▸ PROBLEM
After repeating the line containing "Predicted starting complex, target", stop; until then, repeat each line of the listing below exactly, starting with the first.

▸ EXERCISE INPUTS

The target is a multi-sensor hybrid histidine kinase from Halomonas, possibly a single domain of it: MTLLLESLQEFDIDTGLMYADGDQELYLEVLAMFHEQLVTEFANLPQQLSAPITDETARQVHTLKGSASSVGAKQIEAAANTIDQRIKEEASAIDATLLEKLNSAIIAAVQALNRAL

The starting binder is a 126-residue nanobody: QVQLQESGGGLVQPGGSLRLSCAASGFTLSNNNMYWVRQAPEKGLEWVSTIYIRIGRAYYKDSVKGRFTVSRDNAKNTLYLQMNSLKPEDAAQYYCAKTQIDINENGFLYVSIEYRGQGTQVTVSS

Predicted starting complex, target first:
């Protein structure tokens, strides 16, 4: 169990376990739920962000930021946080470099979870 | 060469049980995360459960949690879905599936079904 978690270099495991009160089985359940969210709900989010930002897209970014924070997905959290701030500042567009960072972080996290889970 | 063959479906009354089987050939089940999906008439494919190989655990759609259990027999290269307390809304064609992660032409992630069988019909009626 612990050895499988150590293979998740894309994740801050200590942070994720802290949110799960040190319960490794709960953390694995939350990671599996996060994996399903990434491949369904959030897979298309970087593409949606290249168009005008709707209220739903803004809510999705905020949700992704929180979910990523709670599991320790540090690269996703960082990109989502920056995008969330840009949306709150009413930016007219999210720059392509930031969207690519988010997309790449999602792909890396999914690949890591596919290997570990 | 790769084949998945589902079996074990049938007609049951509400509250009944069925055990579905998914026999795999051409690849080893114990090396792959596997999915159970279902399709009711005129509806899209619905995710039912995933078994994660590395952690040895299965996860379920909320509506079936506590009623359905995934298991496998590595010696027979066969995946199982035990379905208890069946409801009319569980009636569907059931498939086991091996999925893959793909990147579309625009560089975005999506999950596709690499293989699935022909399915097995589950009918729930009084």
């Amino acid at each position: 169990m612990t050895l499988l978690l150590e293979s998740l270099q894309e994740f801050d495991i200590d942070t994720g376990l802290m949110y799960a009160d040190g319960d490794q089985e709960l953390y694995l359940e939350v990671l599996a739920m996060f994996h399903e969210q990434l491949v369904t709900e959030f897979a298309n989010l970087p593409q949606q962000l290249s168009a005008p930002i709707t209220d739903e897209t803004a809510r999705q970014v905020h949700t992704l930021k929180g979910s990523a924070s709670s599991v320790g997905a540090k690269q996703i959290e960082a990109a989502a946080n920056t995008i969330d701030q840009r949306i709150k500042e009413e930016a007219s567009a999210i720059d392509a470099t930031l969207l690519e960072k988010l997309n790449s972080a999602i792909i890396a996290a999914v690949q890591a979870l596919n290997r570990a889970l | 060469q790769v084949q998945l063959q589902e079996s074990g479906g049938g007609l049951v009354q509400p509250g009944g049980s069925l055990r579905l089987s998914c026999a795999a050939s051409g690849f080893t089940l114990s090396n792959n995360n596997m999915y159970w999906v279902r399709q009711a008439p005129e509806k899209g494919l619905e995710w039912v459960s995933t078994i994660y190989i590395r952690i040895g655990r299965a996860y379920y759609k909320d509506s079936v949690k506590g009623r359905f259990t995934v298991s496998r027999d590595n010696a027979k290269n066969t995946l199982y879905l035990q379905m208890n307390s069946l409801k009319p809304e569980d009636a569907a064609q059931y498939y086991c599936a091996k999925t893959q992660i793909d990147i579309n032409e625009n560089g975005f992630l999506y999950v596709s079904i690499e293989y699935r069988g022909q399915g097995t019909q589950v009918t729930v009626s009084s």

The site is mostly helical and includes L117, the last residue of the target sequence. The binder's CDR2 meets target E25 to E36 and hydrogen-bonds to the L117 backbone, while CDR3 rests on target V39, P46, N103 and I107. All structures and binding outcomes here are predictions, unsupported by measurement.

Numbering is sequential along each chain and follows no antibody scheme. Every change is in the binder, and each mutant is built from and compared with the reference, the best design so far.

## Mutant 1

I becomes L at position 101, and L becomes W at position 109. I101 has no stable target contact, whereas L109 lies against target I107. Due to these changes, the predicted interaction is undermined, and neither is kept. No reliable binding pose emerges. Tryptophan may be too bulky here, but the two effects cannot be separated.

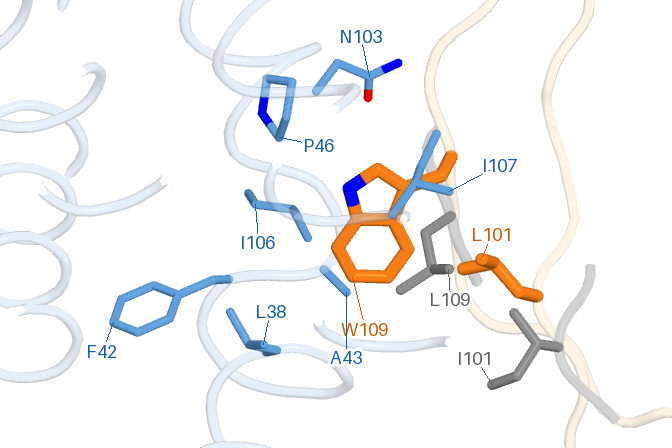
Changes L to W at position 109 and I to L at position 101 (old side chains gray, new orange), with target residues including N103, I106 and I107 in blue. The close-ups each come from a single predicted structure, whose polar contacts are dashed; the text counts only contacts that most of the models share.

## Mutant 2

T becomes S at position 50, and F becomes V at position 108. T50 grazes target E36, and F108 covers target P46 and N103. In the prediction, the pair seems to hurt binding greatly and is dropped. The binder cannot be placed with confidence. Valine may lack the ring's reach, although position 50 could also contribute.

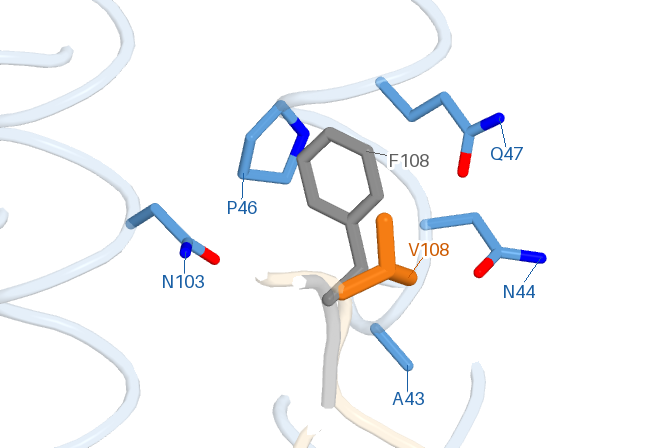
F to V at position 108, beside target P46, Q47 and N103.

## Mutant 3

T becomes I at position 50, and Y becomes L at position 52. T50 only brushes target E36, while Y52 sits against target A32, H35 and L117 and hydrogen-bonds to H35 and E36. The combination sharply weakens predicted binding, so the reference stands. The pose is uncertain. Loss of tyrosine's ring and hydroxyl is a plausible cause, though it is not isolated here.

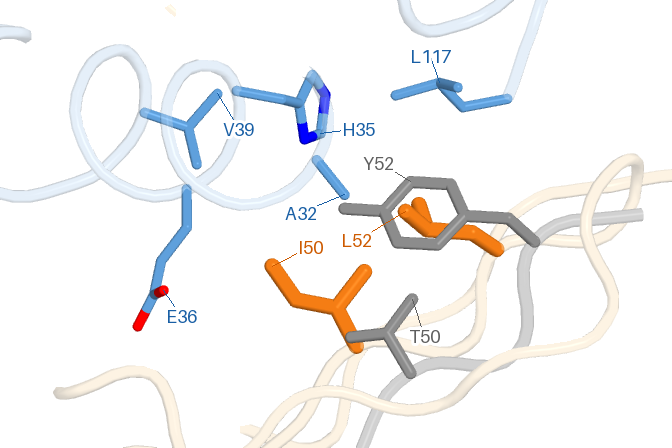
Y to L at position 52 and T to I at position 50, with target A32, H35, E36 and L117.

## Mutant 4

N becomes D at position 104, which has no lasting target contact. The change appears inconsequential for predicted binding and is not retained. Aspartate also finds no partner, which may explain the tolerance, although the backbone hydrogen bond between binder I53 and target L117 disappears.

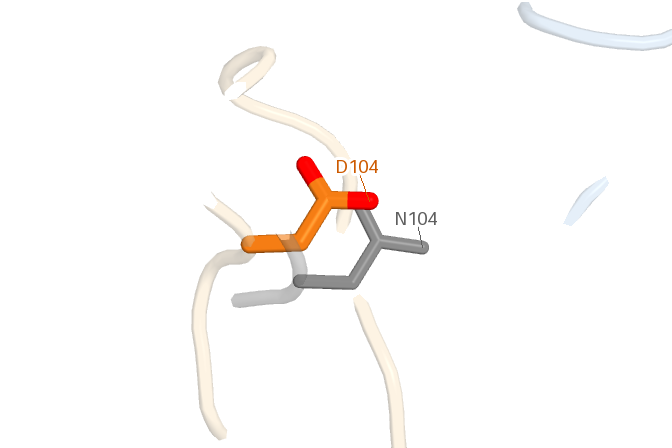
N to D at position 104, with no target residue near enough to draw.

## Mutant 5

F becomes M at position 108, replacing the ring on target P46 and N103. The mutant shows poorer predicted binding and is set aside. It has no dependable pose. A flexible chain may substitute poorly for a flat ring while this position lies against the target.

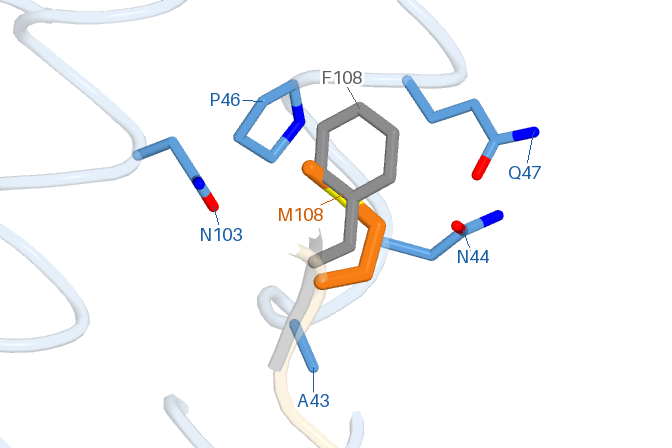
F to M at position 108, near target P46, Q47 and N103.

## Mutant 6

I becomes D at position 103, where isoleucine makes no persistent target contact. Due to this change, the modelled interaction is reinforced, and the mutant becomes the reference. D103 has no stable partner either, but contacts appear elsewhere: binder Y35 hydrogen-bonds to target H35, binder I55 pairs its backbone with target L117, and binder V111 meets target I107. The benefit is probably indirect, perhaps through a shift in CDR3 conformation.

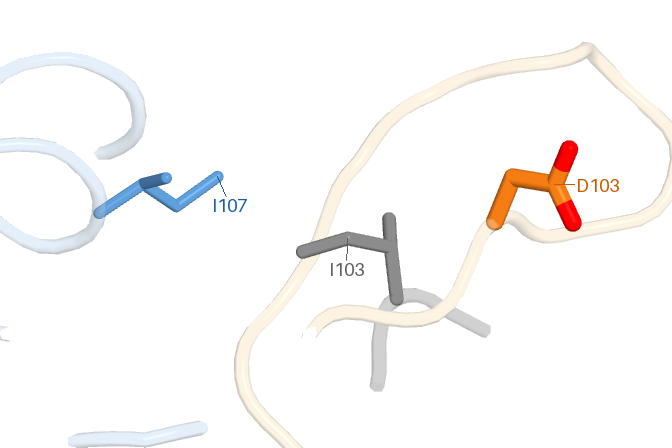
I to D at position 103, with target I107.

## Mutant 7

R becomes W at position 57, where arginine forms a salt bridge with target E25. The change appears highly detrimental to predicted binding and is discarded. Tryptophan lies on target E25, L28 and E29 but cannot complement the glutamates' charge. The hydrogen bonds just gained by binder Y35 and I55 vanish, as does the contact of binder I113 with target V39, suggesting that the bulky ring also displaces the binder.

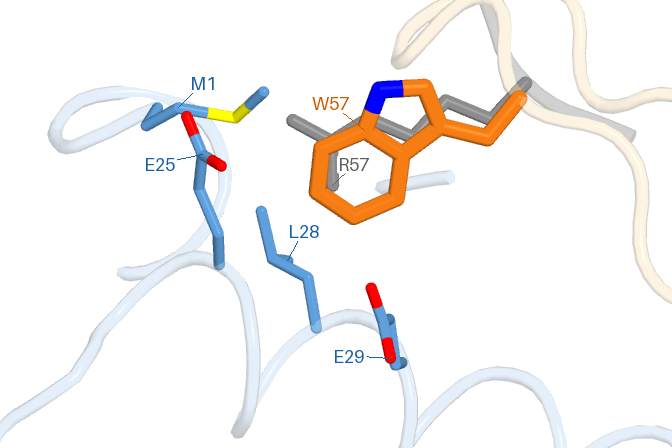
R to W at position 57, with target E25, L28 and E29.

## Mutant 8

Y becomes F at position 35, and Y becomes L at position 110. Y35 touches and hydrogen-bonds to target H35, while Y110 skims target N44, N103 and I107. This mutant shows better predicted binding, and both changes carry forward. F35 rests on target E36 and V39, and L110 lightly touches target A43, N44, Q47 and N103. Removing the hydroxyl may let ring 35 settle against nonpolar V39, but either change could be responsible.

▸ RESPONSE BOX
The target is a multi-sensor hybrid histidine kinase from Halomonas, possibly a single domain of it: MTLLLESLQEFDIDTGLMYADGDQELYLEVLAMFHEQLVTEFANLPQQLSAPITDETARQVHTLKGSASSVGAKQIEAAANTIDQRIKEEASAIDATLLEKLNSAIIAAVQALNRAL

The starting binder is a 126-residue nanobody: QVQLQESGGGLVQPGGSLRLSCAASGFTLSNNNMYWVRQAPEKGLEWVSTIYIRIGRAYYKDSVKGRFTVSRDNAKNTLYLQMNSLKPEDAAQYYCAKTQIDINENGFLYVSIEYRGQGTQVTVSS

Predicted starting complex, target first:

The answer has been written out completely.